Good Lord, that hit me right in the chest. I suppose I had better get on with it.
MORE!
- Here’s your first look at PlayStation VR 2 hardware. Sony says the design “was inspired by the look of the PS5 family of products,” but it’s nowhere near that bad, thankfully.
- Square Enix president Yosuke Matsuda says that Crystal Dynamics’ jolly nice Guardians Of The Galaxy tie-in “undershot our initial expectations”, which I think says more about Square Enix’s expectations than it does the game’s quality. I thought the marketing failed to play up to the game’s strengths, focusing more on its lukewarm combat than the witty interplay between its characters. And I doubt the fact that Square Enix games tend to plummet in price within weeks of release helped much, either.
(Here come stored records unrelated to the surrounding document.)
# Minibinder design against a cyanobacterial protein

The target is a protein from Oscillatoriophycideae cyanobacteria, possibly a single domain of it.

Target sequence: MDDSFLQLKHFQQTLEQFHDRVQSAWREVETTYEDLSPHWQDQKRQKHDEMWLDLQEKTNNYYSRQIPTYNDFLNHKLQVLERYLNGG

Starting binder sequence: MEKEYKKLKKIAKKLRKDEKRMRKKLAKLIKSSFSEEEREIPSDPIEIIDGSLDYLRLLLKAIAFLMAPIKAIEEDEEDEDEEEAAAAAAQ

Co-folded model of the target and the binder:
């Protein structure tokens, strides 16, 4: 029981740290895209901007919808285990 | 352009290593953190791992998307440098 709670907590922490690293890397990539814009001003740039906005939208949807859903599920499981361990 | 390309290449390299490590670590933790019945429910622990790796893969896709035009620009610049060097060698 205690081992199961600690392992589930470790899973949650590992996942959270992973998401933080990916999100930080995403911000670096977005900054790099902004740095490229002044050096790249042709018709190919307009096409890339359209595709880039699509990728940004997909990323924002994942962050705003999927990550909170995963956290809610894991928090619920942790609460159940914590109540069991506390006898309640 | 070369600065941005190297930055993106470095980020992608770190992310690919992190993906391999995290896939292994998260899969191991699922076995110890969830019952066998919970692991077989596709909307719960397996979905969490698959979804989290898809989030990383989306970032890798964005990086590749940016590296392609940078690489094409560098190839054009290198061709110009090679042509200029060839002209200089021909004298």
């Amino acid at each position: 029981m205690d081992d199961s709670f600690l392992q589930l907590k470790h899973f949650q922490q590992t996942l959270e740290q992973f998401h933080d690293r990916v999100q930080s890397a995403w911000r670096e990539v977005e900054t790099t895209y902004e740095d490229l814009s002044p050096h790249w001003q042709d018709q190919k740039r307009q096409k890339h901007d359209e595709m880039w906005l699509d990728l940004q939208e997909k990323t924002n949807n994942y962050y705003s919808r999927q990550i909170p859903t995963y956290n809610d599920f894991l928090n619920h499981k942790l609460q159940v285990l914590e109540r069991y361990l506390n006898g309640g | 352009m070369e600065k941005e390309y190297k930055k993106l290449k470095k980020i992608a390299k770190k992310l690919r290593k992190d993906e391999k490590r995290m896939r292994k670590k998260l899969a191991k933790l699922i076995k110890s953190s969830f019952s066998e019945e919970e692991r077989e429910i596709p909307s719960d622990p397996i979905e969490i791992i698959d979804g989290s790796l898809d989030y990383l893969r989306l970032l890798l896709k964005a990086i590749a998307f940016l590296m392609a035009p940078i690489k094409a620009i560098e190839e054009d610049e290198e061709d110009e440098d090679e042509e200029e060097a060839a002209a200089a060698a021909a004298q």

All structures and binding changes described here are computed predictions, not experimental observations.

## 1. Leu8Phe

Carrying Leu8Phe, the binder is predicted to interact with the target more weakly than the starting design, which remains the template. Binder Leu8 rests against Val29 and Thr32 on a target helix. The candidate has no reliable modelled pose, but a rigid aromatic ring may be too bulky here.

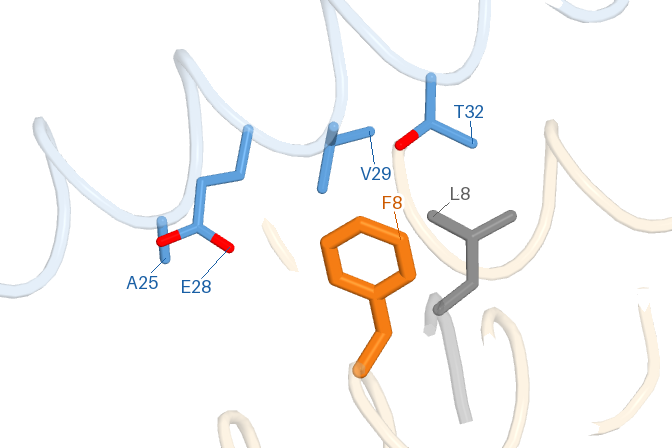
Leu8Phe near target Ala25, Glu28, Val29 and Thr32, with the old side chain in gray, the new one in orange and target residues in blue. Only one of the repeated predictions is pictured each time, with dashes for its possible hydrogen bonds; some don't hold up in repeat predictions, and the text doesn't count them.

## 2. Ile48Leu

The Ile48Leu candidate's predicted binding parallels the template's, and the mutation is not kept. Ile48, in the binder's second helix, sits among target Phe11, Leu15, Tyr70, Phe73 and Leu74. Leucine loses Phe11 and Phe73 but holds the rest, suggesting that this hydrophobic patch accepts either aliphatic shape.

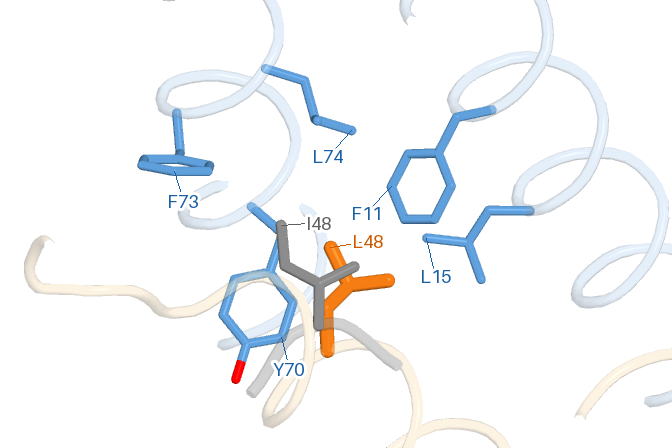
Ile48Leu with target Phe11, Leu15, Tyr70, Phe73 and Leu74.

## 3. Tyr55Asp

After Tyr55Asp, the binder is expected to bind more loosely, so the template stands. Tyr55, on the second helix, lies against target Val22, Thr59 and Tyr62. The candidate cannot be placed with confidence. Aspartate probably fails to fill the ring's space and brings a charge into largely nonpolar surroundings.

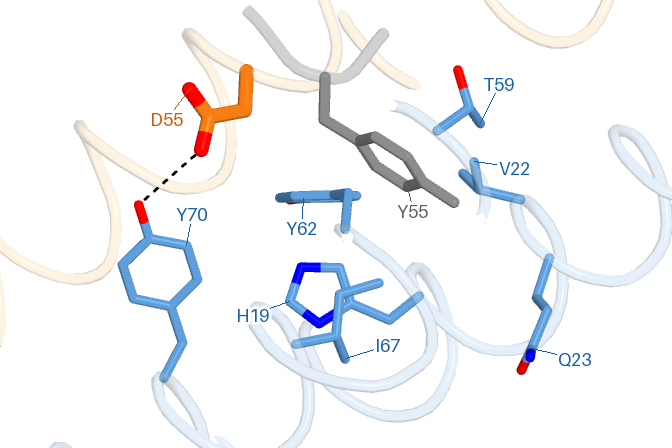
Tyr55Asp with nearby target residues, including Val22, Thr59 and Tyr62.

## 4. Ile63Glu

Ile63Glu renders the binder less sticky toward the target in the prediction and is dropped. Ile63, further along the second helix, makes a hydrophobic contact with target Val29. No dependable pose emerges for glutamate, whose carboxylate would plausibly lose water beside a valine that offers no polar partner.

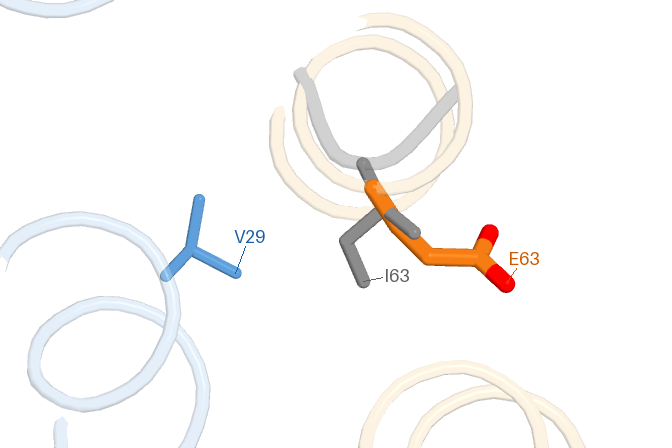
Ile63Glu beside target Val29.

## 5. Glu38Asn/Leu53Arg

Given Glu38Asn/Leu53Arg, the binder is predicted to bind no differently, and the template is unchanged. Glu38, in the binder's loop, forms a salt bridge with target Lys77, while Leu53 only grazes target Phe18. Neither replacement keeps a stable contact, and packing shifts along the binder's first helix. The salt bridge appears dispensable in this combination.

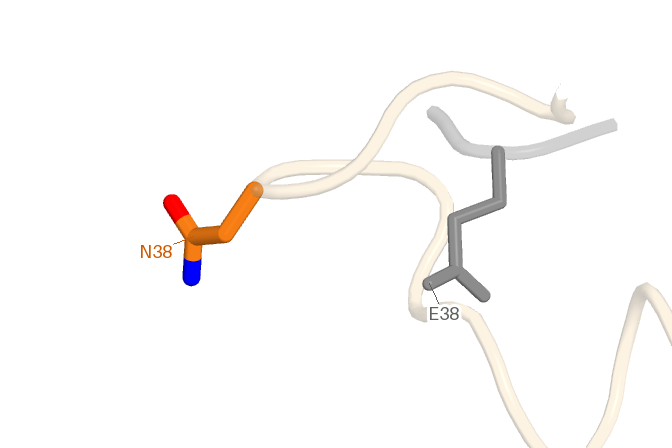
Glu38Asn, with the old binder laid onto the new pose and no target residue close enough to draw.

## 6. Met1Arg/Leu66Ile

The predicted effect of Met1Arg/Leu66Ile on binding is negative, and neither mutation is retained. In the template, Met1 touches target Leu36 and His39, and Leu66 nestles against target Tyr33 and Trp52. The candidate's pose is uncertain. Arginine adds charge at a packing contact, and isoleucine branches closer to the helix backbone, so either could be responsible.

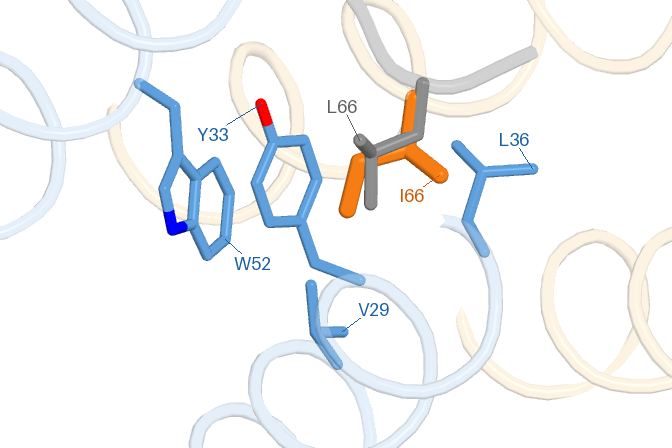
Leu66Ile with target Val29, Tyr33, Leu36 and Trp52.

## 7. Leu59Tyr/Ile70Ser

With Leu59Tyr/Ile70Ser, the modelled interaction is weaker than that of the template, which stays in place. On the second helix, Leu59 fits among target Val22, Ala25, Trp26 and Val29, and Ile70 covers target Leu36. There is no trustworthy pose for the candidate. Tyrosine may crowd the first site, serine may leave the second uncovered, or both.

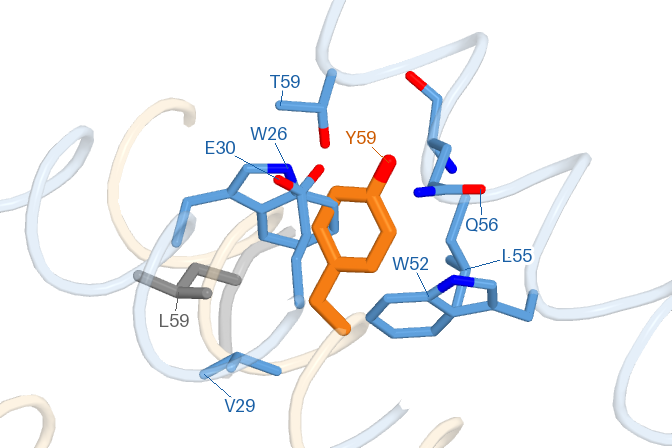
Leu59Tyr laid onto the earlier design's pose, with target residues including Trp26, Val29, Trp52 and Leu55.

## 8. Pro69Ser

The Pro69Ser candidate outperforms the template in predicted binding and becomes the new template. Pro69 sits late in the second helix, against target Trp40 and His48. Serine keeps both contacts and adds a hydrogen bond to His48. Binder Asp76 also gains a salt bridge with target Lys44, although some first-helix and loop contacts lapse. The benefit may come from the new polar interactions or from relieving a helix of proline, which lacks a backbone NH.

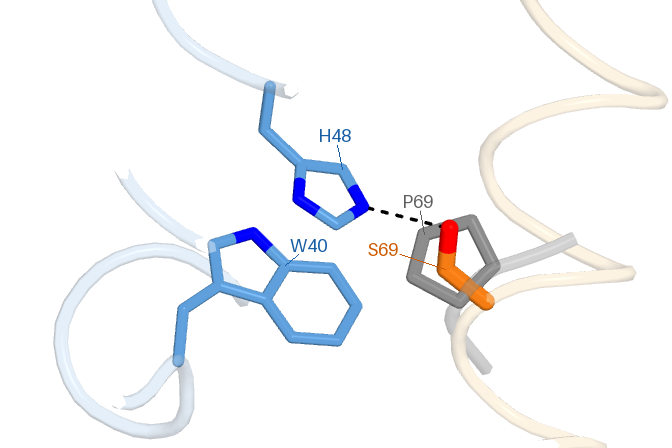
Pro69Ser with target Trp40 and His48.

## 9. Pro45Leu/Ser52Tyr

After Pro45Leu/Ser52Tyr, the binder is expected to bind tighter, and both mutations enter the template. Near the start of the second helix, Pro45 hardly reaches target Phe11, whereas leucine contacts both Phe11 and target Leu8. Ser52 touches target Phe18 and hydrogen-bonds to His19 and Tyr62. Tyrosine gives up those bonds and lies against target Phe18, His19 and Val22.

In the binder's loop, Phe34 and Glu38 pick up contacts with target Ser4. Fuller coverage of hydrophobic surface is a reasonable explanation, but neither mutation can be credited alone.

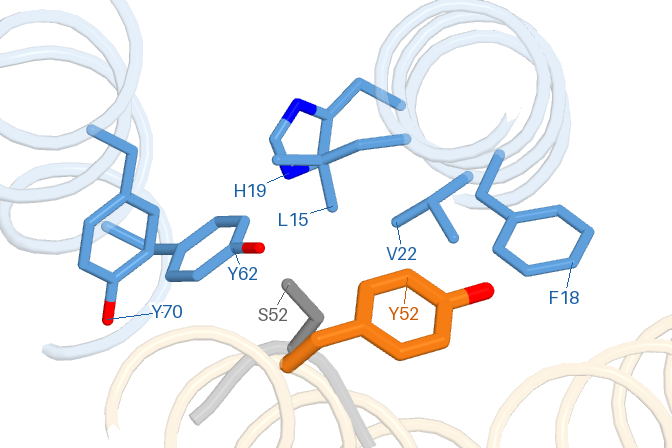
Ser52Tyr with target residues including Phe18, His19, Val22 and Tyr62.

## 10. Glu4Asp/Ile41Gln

Ho hum.
- There will be no mainline Call Of Duty release next year, Bloomberg reckons, though a free-to-play game will launch in its stead. Supposedly the decision was taken before the Microsoft acquisition, but as I’ve said before, I’d be surprised if this sort of thing didn’t become more common once the deal completes.
- Bethesda’s PC launcher is shutting down, with all the publisher’s titles moving over to Steam. One assumes Battlenet will go the same way before long, once the antitrust bods have waved the deal through.
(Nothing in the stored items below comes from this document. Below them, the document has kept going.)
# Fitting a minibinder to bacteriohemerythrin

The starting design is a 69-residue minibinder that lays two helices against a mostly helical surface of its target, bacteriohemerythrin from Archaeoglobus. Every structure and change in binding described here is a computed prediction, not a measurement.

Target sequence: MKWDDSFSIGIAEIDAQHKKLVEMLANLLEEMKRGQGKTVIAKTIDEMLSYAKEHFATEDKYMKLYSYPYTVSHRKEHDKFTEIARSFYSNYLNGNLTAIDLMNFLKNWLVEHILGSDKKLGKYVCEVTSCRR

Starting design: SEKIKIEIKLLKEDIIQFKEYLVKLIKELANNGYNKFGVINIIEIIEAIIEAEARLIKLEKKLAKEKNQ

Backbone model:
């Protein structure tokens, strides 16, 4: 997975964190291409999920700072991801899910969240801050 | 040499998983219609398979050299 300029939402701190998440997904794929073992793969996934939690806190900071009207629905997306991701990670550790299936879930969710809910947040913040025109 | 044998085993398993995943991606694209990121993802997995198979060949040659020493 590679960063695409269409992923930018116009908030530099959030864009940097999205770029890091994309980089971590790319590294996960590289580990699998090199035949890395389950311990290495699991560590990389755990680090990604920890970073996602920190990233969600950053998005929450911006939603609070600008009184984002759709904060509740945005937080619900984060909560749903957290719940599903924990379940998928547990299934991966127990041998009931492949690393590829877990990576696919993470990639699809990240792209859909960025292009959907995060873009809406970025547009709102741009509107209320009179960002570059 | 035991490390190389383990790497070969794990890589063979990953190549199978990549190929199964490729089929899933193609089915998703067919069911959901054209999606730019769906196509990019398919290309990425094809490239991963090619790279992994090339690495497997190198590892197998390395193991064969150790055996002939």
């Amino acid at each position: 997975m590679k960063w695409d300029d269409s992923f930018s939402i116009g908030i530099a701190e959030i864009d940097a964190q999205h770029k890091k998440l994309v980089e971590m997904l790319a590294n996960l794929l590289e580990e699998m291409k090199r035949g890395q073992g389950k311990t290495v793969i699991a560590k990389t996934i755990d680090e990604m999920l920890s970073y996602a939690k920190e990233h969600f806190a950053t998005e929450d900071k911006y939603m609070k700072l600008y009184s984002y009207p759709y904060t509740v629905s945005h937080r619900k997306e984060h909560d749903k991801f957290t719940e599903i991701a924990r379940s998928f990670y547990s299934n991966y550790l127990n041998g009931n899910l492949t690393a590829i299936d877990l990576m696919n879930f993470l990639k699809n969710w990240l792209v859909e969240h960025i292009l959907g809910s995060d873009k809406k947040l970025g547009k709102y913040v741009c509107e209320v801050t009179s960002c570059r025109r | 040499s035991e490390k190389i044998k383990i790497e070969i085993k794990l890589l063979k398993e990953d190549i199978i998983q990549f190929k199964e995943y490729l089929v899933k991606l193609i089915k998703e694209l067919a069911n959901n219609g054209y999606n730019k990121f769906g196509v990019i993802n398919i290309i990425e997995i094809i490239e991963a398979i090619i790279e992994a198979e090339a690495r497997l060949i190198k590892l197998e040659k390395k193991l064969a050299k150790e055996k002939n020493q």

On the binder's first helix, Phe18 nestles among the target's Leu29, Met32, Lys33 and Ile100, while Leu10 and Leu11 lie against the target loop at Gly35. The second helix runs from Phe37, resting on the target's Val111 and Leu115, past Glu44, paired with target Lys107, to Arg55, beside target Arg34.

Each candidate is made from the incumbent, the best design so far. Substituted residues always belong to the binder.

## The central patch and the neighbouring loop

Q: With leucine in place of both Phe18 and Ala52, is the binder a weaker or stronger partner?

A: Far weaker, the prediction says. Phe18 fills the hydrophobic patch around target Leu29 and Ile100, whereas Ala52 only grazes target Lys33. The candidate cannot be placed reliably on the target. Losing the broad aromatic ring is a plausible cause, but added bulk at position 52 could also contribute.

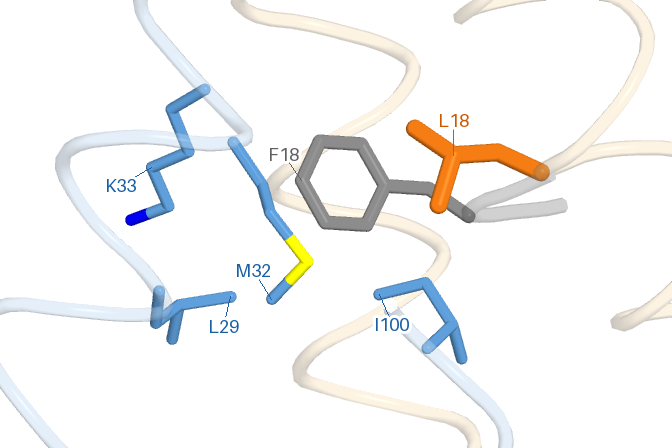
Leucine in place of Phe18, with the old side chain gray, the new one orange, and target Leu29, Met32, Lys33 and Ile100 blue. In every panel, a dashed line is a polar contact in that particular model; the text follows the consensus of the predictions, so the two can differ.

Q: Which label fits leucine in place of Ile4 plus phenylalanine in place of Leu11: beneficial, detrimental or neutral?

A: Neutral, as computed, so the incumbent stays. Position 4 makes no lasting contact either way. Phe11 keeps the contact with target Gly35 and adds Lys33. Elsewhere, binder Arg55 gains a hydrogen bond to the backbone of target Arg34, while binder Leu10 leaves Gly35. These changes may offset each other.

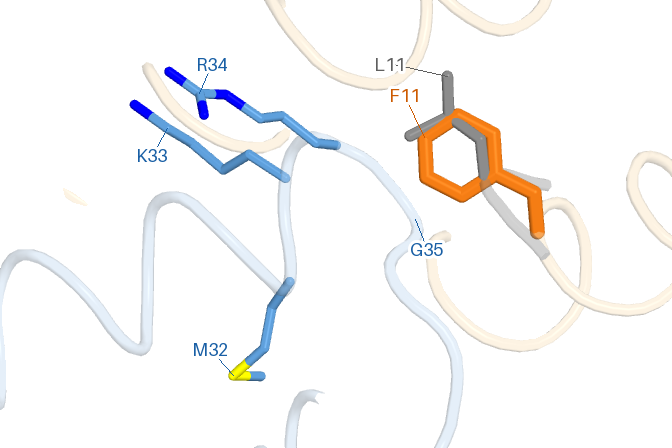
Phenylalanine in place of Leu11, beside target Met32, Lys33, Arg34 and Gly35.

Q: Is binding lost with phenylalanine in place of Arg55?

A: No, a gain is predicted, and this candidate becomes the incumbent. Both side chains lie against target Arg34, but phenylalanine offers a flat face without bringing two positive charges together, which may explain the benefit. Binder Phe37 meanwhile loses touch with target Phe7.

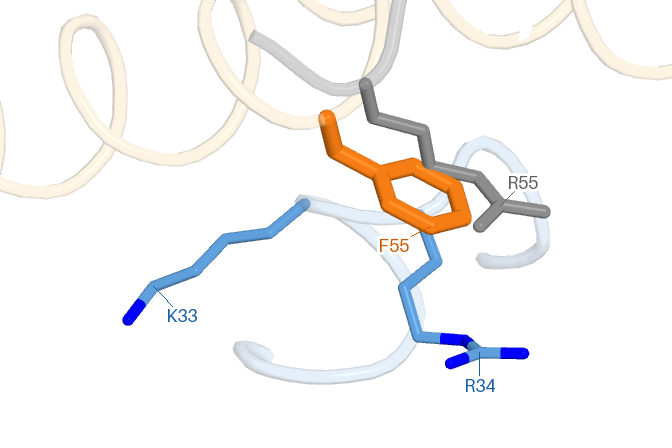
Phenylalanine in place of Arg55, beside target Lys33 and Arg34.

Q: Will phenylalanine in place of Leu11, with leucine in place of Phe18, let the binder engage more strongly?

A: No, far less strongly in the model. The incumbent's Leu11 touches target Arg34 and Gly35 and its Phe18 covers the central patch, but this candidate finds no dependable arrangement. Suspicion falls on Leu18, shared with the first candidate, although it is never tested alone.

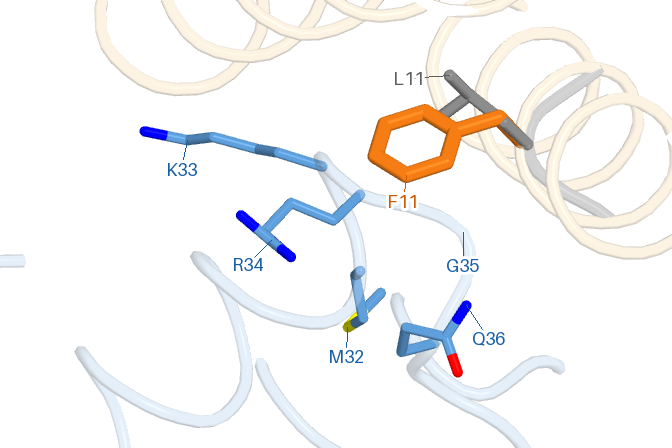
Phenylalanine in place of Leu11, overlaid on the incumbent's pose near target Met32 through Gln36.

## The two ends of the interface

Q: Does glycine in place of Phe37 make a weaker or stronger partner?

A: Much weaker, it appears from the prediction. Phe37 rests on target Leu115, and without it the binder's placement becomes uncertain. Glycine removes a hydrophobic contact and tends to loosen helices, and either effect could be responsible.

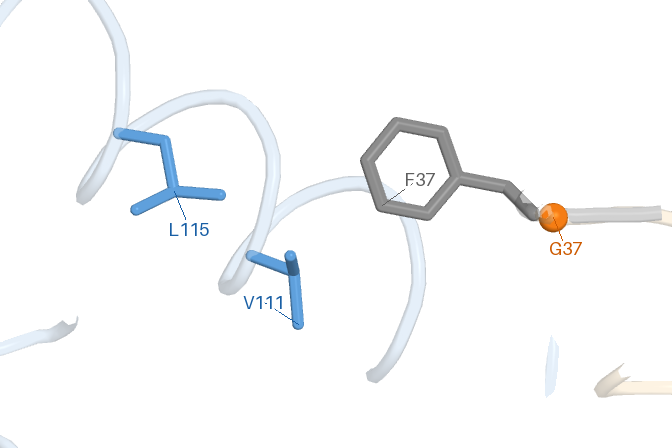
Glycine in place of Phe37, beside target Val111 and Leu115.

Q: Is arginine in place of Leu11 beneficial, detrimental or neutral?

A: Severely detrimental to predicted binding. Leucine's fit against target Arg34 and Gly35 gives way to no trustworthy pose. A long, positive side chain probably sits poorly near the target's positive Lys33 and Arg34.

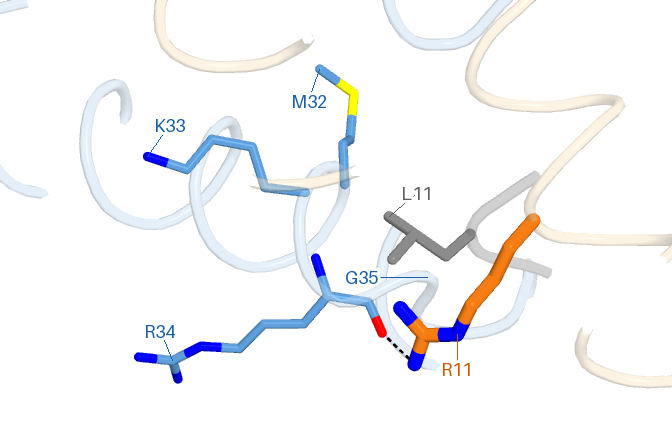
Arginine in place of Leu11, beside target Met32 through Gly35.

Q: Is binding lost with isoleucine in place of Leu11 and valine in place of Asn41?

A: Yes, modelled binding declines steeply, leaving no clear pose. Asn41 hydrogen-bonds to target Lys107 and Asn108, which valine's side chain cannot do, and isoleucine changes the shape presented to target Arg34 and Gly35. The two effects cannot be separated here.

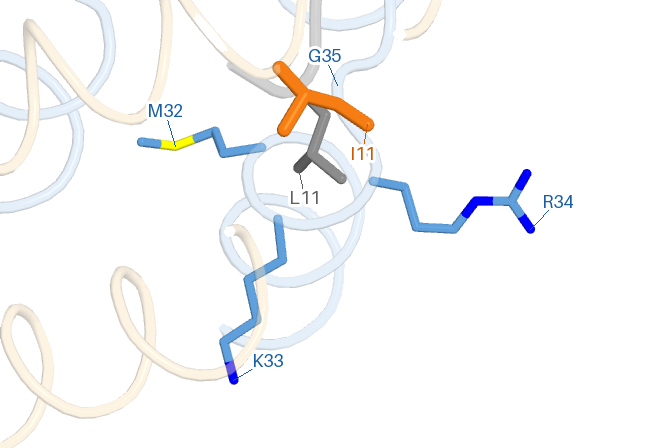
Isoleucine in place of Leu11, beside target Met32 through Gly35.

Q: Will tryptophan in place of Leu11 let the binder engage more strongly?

- Tencent has bought Inflexion Games, the studio set up by former BioWare GM Aaryn Flynn, from Improbable, maker of the cloud-computing platform SpatialOS. The latter announced a shift away from internal game development last month, apparently; not sure how I missed that since it seems quite significant, though far from surprising. Inflexion’s debut game, a fantasy-survival jobber titled Nightingale, began its move away from SpatialOS last summer.
- Apple has been hit with five separate $5.7m fines by regulators in the Netherlands over its failure to allow the use of thirdparty payment systems, flouting an order from the nation’s Authority for Consumers and Markers.
There we go! I will now go and see if I can finally kill [REDACTED]. Have yourselves a fine couple of days, do the things with the buttons below, and I’ll see you on Friday unless I hit another Miyazaki-shaped wall in the meantime.